The reference Nvidia GTX 980 Ti is a powerhouse graphics card in an unassuming shell. Like the rest of Nvidia’s recent barebones cards, it has a simple silver body and a single fan that keeps it reasonably cool. Inside that body is a $650 card that can go toe-to-toe with the $1000 Titan X, but you wouldn’t know it by looking at it. It’s up to the hardware vendors to pimp out their own versions of these cards, with factory overclocks, special coolers and some flair that says “Look at me: I’m worth a lot of money.”
The Asus Matrix 980 Ti doesn’t just say “look at me: I’m worth a lot of money.” It screams it while flexing the graphics card equivalent of its biceps so hard it threatens to rip its shirt. The Matrix is Asus’s roided out top-end version of the 980 Ti, factory overclocked well beyond the average card with more headroom above that. And it’s a massive card by modern Nvidia standards, three slots wide and 11.5 inches long.
Unlike some oversized aftermarket cards that use all that space for three air coolers, the Matrix 980 Ti sticks with two fans and Asus’ tried-and-true DirectCU II copper heatpipe system. After spending some time testing the Matrix 980 Ti, I can imagine hardcore overclockers having a field day with this thing. It easily blew past my EVGA 980 Ti SC Gaming ACX 2.0, which is already overclocked at 1102 MHz (that’s 102 MHz faster than the reference card’s GPU) and turbos to 1190 MHz. Out of the box, the Matrix’s base clock is set at 1190 MHz and it turbos as high as 1317 MHz.
The Matrix also piles on features that you’ll never need in the average rig, like a memory defroster that will melt frost off the card at the touch of a switch (only significant for overclockers using liquid nitrogen to get really cold) and a VBIOS clear button that will reset the card to defaults in the case of an overclock gone awry.

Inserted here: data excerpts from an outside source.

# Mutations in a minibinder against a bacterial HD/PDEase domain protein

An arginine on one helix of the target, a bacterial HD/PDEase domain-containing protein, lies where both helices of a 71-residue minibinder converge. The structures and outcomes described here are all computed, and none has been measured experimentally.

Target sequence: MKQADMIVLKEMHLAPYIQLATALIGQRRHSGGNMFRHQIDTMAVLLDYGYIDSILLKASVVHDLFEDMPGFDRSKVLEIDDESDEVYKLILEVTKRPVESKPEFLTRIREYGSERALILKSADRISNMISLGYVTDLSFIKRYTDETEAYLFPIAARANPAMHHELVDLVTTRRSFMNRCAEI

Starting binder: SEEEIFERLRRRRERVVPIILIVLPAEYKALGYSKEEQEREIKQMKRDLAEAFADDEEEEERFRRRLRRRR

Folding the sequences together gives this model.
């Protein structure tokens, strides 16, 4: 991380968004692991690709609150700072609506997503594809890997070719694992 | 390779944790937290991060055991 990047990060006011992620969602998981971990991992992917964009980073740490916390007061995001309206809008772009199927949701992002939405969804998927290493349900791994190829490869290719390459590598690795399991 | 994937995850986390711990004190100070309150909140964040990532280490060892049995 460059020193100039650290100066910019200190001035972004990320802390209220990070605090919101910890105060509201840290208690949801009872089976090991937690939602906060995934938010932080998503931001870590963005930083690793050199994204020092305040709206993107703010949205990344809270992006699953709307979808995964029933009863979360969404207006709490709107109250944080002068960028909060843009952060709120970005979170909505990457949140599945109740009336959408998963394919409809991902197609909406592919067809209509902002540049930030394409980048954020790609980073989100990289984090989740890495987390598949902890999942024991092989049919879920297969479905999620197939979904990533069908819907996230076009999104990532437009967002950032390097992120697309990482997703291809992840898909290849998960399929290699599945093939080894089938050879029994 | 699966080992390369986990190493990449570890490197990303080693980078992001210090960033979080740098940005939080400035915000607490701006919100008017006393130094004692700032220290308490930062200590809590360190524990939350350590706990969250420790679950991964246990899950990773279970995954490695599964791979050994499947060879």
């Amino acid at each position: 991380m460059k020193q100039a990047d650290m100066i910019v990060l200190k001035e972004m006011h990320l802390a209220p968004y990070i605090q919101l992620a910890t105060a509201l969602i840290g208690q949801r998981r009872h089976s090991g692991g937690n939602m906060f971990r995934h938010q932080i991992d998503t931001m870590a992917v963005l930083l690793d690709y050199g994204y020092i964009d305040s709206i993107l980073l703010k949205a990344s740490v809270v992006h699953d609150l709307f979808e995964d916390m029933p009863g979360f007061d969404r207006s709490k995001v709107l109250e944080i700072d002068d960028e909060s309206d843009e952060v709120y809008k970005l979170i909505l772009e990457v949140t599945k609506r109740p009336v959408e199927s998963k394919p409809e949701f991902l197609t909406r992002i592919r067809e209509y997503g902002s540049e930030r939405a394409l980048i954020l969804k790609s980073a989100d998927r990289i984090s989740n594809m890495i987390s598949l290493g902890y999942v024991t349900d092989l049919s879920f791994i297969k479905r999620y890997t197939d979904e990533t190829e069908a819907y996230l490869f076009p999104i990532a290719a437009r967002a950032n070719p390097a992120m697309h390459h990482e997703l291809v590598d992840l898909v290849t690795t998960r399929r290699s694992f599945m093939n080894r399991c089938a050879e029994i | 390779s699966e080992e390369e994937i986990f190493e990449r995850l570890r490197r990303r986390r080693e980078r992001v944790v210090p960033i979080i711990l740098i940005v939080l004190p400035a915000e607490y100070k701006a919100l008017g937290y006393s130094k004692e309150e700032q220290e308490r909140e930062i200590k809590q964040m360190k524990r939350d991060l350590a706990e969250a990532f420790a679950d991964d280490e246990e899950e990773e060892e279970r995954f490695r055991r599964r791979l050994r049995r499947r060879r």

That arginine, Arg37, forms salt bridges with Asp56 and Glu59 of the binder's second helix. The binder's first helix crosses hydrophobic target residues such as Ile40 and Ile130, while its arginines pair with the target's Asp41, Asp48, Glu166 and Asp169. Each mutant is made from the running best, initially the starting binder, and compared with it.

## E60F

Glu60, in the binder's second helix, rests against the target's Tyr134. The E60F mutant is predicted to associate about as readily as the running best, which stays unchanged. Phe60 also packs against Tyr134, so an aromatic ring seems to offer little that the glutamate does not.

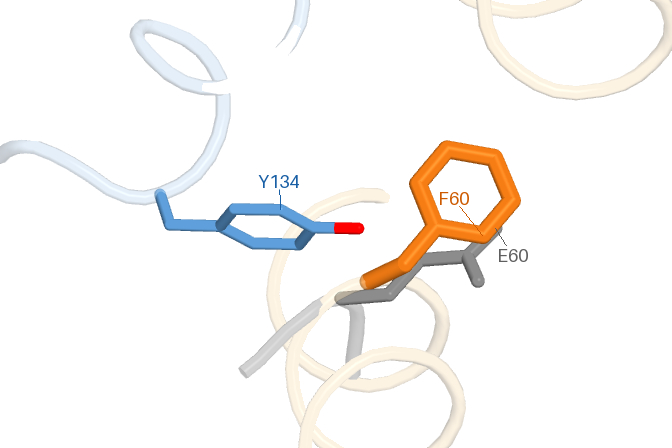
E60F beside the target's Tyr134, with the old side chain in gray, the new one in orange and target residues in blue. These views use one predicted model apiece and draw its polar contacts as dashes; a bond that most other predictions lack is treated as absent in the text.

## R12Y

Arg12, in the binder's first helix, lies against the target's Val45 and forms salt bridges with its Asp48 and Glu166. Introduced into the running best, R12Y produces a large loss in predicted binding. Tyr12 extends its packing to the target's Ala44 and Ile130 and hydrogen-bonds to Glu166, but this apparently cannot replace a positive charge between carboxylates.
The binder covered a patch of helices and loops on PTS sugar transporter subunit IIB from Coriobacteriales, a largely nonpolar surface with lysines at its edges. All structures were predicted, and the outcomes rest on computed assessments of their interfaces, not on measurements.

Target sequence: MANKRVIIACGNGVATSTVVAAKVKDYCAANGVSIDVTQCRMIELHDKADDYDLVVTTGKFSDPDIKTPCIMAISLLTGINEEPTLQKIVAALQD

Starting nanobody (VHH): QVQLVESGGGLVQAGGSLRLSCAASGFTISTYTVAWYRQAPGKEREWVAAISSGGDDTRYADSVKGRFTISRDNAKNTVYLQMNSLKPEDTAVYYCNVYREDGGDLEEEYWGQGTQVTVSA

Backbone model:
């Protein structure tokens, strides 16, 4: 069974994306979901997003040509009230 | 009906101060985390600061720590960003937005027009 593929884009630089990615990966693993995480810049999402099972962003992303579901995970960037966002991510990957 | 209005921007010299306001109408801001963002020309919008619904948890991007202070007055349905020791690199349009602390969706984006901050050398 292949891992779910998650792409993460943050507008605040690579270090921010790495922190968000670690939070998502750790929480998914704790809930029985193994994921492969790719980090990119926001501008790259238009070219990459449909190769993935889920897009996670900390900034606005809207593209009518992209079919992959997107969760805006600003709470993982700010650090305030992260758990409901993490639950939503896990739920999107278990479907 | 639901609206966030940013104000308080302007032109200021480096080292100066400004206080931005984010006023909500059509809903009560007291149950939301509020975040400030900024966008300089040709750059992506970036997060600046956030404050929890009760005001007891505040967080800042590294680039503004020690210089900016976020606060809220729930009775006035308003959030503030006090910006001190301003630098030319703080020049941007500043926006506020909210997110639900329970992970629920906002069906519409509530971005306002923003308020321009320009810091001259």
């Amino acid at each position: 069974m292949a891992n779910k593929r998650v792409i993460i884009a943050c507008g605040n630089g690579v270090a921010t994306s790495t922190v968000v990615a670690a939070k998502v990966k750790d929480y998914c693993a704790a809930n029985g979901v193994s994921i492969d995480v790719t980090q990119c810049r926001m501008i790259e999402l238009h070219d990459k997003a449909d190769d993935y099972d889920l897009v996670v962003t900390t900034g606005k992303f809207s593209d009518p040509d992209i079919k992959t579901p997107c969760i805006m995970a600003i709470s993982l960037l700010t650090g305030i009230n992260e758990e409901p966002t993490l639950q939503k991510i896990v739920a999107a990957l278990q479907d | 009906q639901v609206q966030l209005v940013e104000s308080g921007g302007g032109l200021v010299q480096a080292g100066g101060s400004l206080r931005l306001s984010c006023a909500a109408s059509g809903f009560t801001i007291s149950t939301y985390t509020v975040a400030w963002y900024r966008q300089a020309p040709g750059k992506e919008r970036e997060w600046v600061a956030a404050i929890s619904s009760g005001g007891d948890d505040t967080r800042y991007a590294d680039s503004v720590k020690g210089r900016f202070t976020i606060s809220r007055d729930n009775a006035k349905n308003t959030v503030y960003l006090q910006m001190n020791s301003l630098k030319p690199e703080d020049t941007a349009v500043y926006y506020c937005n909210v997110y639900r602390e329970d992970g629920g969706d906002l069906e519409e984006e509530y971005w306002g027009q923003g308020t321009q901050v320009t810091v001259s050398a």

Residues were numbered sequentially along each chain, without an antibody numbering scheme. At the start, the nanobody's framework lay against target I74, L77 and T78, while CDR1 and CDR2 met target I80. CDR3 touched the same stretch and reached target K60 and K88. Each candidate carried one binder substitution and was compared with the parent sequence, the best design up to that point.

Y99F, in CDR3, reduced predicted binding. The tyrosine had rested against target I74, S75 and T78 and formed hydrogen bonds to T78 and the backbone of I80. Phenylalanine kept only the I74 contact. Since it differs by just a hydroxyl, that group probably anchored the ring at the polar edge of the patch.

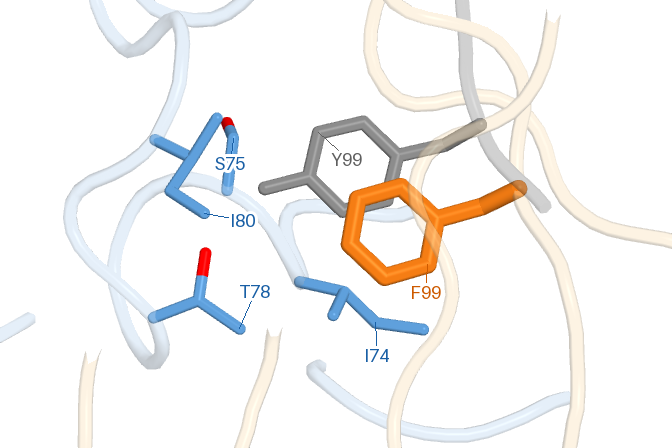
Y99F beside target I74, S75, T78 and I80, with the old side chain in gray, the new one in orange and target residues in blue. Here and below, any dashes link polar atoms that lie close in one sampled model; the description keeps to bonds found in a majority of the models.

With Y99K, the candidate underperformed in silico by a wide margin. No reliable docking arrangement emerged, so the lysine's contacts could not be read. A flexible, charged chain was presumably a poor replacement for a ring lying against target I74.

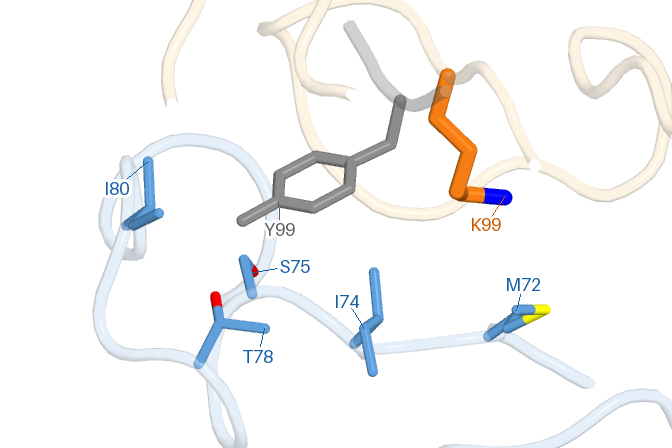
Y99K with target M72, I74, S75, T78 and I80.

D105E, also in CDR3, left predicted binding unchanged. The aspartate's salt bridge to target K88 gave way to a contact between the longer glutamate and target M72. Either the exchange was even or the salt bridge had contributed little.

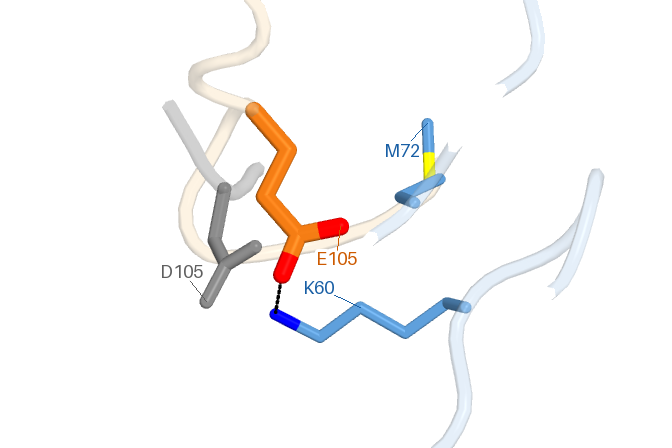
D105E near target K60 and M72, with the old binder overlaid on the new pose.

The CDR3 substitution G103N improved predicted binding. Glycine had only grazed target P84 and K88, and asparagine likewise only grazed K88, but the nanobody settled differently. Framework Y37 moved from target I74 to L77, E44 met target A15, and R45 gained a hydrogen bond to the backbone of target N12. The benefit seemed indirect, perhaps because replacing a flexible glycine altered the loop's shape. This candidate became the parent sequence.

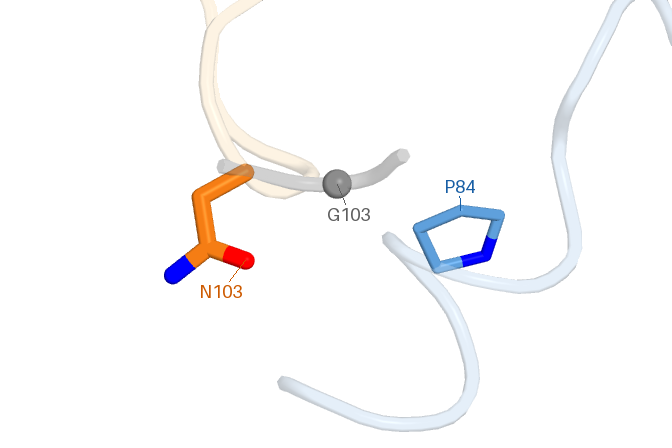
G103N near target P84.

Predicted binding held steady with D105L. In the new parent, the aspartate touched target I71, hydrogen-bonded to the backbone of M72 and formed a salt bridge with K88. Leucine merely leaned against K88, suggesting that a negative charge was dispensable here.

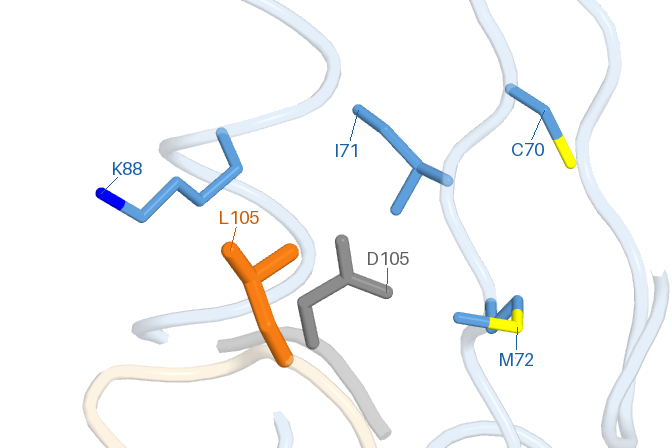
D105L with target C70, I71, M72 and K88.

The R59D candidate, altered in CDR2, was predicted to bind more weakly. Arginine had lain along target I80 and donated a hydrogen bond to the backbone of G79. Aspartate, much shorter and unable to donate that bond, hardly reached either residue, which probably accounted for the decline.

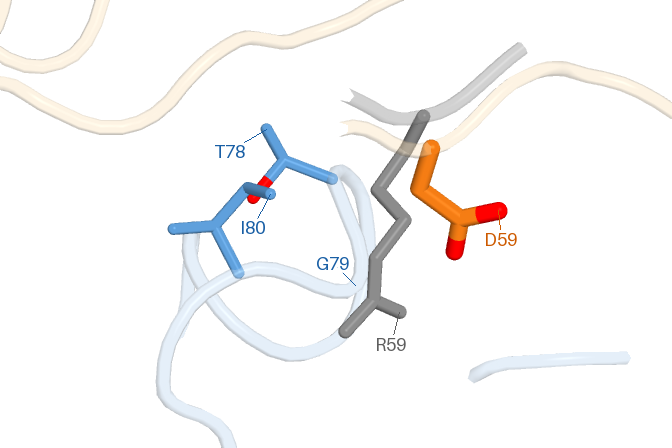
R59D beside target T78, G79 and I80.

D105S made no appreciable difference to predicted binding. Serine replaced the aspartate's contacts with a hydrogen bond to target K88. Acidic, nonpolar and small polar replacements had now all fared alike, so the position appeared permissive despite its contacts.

To see what the Matrix 980 Ti could do on quick and dirty overclocking, I did some basic benchmarking on the EVGA SC Gaming and then used EVGA’s PrecisionX to adjust voltage, power, and clock speeds. I did the same with the Matrix 980 Ti and compared the results.
In the Tomb Raider benchmark, with everything maxed and SSAA cranked to 4x, EVGA’s card turned in an average 55.3 fps at 1440p. On the same settings, the Matrix 980 Ti delivered 61.3 fps. That was with no overclock on either card.
System specs
Motherboard: Gigabyte-X99-Gaming 5
CPU: Intel Core i7 5960X
Cooler: Enermax Liqtech 240 closed-loop liquid
RAM: 32GB Crucial DDR4-2133
Storage: Plextor M6e SSD, OCZ Vector 180 SSD
PSU: Enermax 1500 watt power supply
In GTA5, the EVGA card turned in an average of 35.9 fps at 1440p with every graphics setting and advanced graphics setting turned all the way up, including 8x MSAA. The Matrix again did a few frames better at 39.6 fps average.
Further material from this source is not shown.